**GOAL OF THE EXERCISE:**
For each line in the data below that holds "laid", return a copy.

(Collected data entries)

============================================================

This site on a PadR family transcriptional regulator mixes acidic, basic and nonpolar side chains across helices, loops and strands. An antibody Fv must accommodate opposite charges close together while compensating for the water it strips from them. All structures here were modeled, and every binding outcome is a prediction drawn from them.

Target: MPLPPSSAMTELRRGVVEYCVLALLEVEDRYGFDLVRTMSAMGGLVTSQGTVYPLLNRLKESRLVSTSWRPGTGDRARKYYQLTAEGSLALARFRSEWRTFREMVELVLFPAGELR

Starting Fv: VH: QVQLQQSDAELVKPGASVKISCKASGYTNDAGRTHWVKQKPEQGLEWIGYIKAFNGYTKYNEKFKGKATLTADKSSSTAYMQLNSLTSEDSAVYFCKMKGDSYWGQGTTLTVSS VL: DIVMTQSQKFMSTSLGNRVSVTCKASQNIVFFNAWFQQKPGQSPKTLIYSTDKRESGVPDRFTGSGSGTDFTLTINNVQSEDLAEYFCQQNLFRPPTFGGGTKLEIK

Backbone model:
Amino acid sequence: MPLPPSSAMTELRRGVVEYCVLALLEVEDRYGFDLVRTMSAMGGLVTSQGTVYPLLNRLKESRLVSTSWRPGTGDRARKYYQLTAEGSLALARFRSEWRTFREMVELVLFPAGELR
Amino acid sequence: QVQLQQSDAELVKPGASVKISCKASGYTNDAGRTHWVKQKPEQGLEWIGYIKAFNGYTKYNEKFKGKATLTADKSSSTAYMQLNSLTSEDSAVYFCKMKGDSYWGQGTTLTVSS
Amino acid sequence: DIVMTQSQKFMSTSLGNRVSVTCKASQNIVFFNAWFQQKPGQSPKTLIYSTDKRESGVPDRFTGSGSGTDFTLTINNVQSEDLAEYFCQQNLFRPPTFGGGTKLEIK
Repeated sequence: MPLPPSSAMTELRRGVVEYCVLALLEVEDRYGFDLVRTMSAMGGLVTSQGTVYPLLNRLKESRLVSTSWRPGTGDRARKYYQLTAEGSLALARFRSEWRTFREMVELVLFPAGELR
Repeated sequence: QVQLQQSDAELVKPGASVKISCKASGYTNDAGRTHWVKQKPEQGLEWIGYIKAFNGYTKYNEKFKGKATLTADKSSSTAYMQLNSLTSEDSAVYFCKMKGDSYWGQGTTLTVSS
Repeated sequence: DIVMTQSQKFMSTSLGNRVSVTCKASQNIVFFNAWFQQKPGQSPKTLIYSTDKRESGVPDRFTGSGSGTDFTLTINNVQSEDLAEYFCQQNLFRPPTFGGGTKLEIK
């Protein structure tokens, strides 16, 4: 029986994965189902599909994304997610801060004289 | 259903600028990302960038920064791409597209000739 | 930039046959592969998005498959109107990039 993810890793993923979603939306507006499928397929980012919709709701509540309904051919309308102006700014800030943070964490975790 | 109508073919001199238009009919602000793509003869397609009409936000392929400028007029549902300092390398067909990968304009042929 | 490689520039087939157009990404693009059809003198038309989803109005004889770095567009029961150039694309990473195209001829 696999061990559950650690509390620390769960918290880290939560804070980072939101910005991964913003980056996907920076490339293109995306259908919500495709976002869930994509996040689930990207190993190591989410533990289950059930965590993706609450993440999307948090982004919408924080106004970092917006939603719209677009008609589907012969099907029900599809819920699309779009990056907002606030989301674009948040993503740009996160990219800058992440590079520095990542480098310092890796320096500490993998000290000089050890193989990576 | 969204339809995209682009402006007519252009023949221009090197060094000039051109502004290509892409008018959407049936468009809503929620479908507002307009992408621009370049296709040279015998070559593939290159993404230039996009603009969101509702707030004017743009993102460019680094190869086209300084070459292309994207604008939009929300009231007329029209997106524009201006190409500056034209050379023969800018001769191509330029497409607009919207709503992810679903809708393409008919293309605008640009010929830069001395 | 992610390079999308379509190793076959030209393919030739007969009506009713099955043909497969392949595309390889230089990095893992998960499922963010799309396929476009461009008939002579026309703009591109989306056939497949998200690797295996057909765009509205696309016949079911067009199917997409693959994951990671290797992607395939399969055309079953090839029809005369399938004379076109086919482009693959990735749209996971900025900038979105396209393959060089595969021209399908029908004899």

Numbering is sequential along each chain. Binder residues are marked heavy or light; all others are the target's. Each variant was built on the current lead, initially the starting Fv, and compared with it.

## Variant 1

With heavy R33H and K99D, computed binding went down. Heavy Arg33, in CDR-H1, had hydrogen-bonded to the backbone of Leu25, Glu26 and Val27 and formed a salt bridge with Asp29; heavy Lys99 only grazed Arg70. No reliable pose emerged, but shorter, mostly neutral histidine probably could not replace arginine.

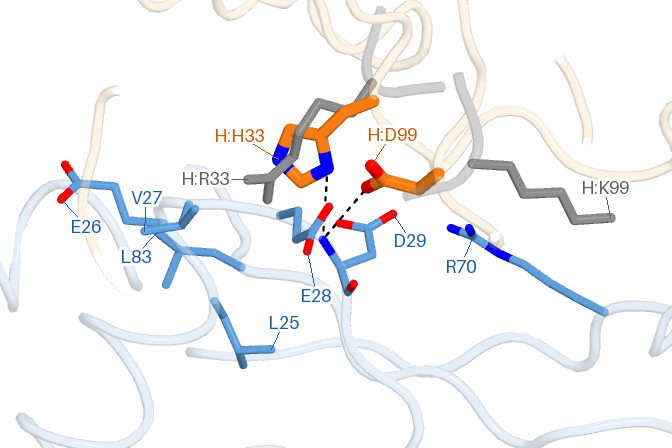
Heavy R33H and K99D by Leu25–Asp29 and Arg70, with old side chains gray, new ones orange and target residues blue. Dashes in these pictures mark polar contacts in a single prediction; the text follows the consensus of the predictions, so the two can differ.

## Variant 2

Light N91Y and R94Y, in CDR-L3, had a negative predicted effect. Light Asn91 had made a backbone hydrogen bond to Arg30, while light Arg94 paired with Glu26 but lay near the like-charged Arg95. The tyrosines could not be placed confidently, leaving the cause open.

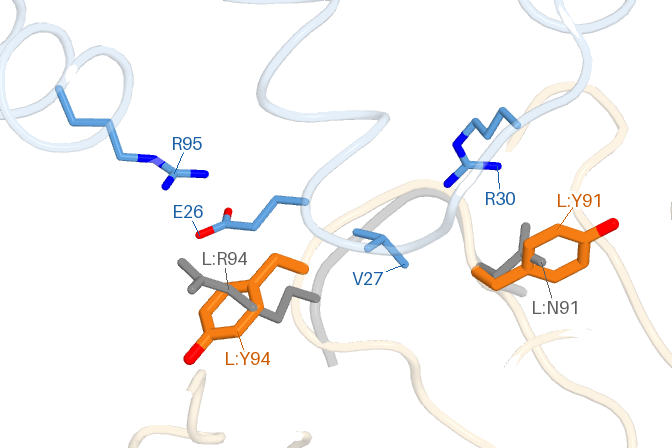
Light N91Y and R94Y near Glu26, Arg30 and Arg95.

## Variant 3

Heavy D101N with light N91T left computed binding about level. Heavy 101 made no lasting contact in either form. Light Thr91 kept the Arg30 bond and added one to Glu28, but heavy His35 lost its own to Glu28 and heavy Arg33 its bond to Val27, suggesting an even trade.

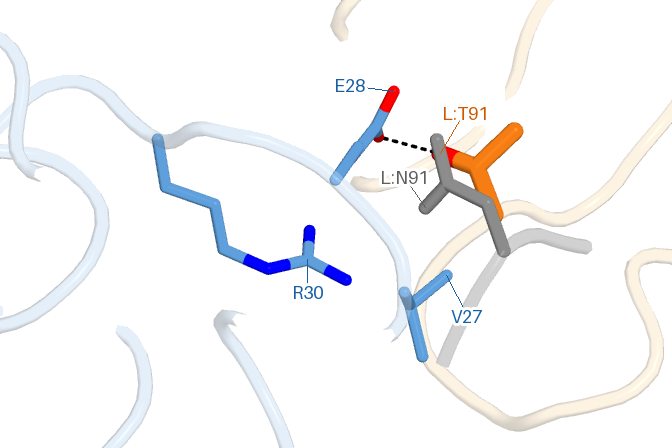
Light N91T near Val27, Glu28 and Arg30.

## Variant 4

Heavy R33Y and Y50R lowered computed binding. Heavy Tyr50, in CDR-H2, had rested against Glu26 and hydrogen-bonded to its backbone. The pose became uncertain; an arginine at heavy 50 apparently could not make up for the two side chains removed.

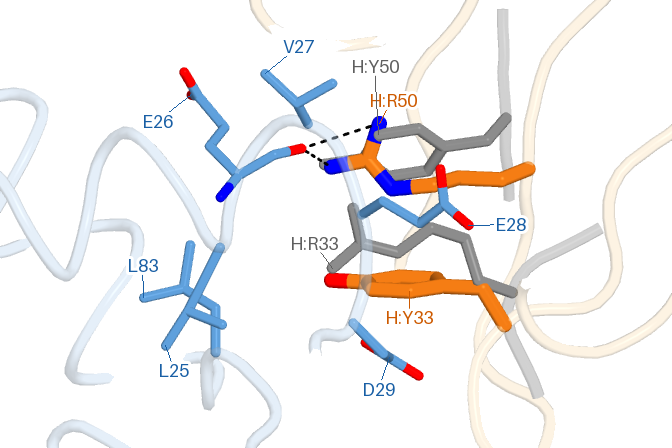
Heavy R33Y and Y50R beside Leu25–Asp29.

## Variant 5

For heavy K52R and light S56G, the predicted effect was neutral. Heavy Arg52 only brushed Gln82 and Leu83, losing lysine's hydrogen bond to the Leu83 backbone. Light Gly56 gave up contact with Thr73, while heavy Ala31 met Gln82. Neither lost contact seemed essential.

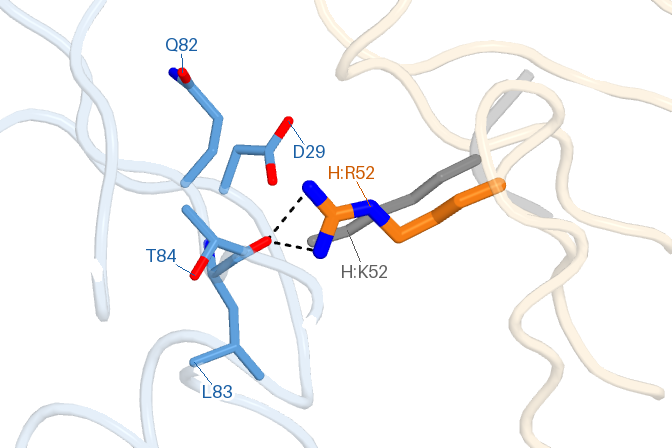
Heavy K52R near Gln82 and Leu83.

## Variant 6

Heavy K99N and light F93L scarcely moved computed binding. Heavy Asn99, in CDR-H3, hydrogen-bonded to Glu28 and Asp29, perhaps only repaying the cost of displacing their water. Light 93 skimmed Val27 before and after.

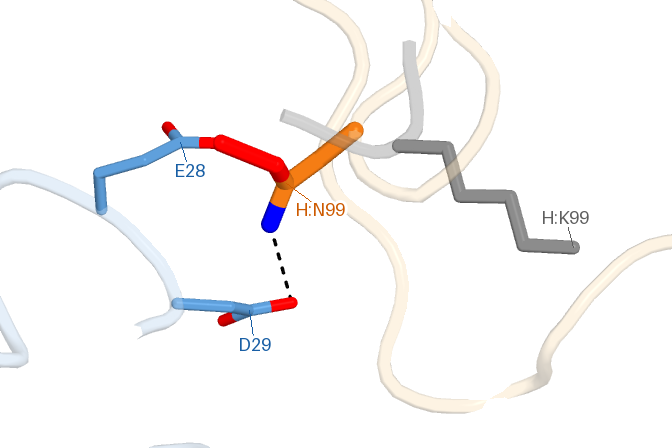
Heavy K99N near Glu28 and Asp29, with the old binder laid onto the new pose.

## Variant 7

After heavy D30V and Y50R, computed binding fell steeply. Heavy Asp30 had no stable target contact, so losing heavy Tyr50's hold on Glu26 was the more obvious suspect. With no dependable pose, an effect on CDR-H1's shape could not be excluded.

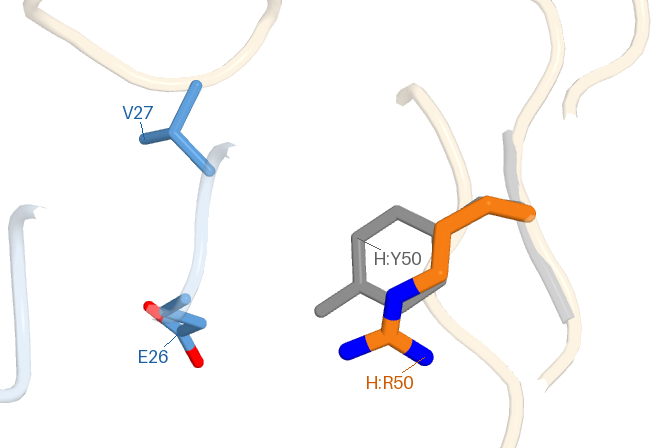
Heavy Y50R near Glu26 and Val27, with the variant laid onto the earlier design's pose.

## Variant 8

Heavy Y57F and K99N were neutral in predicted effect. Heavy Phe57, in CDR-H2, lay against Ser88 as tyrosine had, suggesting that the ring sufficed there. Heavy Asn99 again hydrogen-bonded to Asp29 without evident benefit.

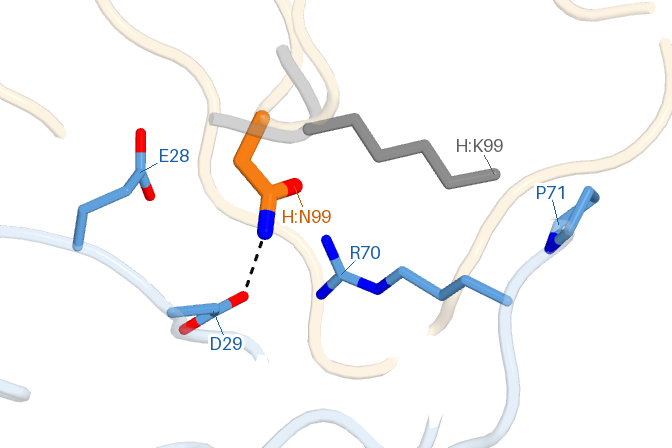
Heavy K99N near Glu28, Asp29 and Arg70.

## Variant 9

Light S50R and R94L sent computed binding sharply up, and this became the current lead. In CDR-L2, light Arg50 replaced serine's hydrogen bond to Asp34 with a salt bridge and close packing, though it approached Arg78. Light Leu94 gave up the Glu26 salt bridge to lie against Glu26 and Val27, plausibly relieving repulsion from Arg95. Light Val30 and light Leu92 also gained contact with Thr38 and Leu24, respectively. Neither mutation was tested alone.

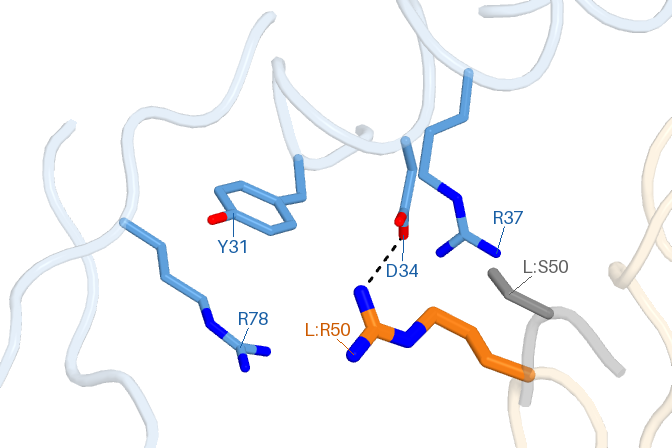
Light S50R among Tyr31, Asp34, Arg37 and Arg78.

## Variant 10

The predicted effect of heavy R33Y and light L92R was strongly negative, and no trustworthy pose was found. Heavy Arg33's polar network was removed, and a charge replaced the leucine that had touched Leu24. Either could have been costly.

============================================================

**SOLUTION:**
Heavy K99N near Glu28 and Asp29, with the old binder laid onto the new pose.
Heavy Y50R near Glu26 and Val27, with the variant laid onto the earlier design's pose.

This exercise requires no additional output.